Undoubtedly, in the history of “Western” cinema, mostly Hollywood, an image of fully demonized Arabic has been built. In the documentary Reel Bad Arabs in which the author of the book, with the same title, Jack G. Shaheen, takes a tour of a large number of films that have negatively represented the Arabs, whether Palestinian, Algerian or Egyptian; These always appear as criminals or traitors. He also names some realistic representations of the Arabs, but their amount is much smaller. What interests the author is how these representations are linked to the country’s politics, in the case of Hollywood to the United States, and affect public opinion to support or repeal certain policies. The author suggests that cinema participates in the manipulation of public opinion about certain groups of people.

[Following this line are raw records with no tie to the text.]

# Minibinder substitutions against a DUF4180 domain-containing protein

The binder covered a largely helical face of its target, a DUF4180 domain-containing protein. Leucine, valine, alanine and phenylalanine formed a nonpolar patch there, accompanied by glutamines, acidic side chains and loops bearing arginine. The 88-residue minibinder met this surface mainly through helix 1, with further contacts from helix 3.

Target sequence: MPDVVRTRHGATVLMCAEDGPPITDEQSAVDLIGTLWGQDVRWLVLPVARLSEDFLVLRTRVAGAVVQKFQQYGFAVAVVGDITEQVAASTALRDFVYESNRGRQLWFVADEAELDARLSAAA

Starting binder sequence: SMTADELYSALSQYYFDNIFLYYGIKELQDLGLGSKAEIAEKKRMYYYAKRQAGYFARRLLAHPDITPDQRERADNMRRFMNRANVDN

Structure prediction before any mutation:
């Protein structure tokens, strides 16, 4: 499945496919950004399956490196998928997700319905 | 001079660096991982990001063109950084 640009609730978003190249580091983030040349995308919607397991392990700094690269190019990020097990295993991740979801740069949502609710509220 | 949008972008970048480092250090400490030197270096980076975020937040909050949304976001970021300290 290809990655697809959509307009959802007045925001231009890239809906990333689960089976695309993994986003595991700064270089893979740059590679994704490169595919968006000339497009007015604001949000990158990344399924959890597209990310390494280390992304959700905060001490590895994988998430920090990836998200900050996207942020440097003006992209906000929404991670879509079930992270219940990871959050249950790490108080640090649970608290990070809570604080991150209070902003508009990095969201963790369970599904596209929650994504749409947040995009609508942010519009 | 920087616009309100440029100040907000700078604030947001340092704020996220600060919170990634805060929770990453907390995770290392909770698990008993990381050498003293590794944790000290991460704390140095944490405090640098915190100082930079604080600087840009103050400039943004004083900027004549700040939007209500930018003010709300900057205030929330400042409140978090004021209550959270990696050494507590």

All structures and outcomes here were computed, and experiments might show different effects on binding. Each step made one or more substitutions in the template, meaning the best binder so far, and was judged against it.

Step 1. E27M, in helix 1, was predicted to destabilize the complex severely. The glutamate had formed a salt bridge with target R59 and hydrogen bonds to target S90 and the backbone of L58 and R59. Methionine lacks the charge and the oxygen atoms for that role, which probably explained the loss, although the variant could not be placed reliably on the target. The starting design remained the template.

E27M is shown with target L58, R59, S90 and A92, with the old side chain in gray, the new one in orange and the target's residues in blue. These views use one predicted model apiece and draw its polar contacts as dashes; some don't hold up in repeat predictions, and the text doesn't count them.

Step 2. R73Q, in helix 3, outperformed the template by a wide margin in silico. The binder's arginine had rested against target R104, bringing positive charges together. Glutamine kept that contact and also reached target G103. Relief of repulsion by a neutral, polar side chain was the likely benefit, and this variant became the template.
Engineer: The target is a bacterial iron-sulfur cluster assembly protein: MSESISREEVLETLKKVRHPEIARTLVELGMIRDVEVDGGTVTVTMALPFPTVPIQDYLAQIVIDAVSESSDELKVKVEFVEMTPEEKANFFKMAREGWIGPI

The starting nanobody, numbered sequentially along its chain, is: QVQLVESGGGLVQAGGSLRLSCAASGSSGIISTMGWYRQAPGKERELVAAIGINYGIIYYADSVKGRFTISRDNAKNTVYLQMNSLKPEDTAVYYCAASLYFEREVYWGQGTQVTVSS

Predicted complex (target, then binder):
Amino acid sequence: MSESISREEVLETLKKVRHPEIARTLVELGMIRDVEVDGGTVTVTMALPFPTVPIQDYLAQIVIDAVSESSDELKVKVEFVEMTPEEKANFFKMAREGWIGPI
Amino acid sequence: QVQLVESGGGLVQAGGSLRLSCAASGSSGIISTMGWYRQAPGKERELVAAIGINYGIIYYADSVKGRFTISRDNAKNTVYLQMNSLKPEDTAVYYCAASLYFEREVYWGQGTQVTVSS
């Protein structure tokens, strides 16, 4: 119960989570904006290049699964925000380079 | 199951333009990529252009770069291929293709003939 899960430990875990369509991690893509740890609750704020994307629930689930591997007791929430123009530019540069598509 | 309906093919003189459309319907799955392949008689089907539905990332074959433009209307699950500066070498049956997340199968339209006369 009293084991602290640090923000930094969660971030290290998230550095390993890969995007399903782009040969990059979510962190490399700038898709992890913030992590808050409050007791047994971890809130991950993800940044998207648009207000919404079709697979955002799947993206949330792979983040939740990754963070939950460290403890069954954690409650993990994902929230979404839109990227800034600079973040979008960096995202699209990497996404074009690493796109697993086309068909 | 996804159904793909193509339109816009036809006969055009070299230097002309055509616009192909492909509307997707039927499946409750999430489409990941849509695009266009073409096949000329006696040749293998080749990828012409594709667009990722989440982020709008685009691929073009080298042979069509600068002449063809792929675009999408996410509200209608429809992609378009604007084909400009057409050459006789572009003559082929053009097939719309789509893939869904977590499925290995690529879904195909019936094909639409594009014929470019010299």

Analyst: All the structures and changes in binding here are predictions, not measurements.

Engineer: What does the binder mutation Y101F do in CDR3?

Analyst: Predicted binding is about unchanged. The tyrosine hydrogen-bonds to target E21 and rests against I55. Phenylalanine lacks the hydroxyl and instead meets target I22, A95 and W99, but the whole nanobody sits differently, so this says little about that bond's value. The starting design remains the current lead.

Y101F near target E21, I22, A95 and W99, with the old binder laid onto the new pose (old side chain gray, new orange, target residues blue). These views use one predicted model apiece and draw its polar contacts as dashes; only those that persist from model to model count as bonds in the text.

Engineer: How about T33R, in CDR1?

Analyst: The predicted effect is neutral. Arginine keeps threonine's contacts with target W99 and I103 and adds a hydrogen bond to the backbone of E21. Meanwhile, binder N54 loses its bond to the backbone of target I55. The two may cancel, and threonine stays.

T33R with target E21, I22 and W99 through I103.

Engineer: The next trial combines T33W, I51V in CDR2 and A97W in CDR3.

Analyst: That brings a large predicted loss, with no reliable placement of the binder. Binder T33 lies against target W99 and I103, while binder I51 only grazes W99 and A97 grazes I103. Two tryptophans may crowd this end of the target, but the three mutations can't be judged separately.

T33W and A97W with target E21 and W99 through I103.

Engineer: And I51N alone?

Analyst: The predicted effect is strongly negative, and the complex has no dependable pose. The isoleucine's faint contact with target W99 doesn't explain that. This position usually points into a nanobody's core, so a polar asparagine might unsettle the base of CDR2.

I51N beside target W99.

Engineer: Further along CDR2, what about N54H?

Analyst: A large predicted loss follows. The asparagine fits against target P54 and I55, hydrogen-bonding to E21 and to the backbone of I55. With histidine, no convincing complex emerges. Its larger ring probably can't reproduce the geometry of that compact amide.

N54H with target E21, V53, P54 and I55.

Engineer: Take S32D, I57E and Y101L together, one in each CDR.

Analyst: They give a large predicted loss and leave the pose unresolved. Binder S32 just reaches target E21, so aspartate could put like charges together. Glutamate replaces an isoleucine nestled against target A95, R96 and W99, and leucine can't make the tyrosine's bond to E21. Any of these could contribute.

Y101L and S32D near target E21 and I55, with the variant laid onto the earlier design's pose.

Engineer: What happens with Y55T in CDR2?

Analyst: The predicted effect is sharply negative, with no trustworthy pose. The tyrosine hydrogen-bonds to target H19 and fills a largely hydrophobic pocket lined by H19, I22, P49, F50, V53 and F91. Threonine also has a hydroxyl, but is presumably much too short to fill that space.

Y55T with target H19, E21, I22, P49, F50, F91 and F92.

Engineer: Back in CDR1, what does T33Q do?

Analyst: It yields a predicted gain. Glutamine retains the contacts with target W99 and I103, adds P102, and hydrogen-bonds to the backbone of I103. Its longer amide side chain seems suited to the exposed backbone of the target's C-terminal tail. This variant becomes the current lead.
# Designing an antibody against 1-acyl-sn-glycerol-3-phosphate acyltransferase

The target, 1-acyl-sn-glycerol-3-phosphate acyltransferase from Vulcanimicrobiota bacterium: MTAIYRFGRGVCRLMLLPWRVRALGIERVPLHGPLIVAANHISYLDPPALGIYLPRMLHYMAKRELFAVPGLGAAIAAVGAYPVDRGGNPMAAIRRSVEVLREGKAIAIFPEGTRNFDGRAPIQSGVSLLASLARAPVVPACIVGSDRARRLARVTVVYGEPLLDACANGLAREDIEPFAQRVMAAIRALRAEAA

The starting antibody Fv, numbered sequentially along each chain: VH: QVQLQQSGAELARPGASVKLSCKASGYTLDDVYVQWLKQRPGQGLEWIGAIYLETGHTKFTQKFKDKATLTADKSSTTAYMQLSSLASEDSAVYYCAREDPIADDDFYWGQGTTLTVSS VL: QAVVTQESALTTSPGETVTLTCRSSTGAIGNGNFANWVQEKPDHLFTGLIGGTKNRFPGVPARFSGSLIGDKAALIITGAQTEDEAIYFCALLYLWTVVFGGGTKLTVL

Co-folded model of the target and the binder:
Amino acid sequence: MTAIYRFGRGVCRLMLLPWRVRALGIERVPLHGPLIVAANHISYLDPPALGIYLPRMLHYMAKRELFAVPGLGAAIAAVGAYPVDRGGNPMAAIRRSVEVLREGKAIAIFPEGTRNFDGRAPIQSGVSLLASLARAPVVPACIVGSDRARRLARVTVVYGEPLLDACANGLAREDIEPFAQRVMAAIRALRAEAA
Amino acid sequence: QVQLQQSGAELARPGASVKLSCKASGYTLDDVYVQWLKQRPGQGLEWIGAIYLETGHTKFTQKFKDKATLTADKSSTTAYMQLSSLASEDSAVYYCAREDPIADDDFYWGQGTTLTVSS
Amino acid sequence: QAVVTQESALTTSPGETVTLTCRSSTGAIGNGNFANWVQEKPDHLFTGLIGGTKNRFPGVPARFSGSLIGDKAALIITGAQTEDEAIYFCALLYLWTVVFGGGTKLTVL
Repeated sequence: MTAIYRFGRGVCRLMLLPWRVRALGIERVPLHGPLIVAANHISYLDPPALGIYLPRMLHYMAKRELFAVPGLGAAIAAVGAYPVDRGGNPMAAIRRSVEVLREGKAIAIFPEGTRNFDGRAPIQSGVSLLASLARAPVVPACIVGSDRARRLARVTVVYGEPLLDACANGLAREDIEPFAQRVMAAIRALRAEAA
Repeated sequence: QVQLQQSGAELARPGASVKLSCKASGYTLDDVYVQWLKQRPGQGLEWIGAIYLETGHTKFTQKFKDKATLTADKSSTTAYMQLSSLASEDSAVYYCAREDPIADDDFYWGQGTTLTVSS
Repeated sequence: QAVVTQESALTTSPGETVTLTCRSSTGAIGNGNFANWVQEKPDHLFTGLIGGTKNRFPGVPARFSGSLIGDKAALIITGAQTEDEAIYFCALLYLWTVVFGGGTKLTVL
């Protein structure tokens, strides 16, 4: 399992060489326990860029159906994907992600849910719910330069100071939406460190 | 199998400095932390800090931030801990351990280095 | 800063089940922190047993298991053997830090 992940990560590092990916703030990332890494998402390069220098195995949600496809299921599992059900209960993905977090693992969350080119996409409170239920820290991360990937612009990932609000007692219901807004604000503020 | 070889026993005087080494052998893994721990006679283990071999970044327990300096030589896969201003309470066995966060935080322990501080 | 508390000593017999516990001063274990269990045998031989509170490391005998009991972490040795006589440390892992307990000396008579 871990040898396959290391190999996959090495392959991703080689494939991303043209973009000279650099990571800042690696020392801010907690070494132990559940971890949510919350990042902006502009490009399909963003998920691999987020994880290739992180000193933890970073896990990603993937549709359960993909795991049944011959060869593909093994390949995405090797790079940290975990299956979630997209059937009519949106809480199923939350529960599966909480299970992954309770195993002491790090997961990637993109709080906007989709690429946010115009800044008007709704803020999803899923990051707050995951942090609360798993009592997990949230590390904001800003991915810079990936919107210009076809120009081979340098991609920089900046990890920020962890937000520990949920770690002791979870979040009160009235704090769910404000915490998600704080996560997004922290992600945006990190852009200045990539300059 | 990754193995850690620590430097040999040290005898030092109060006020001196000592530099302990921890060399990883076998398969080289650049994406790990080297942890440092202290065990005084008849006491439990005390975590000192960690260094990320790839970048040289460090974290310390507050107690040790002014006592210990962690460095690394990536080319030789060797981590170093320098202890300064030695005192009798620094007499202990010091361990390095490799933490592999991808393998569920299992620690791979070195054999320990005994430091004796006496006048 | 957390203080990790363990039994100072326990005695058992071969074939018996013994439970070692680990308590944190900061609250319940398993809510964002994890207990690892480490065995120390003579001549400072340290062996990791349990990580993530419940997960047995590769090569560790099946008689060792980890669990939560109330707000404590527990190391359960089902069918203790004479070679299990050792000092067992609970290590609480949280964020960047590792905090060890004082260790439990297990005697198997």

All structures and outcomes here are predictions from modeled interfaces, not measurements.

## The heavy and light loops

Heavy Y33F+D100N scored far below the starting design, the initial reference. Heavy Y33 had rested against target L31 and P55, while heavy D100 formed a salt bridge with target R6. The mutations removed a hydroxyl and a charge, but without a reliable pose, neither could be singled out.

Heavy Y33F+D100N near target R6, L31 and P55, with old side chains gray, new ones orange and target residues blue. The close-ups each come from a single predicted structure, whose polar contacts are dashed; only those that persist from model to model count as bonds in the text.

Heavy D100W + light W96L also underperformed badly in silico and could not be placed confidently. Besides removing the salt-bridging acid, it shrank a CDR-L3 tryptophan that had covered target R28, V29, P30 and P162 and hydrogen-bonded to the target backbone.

The film The Battle of Algiers gives us the beginning of the humanization of the other since the fact that it shows the other represented without dehumanizing it makes the film a tool for this process. In addition to the violence exerted by the colonized and the recognition of this other (settler) to humanize, the same book by Frantz Fanon that, by including, like Anna Politkovskaya in his Chechen work, Russian Dishonor, medical cases of both as the other side and make them talk, they help humanize the one who is suffering, seemingly far away or see the person hiding behind the band that does not show the value of those lives like ours.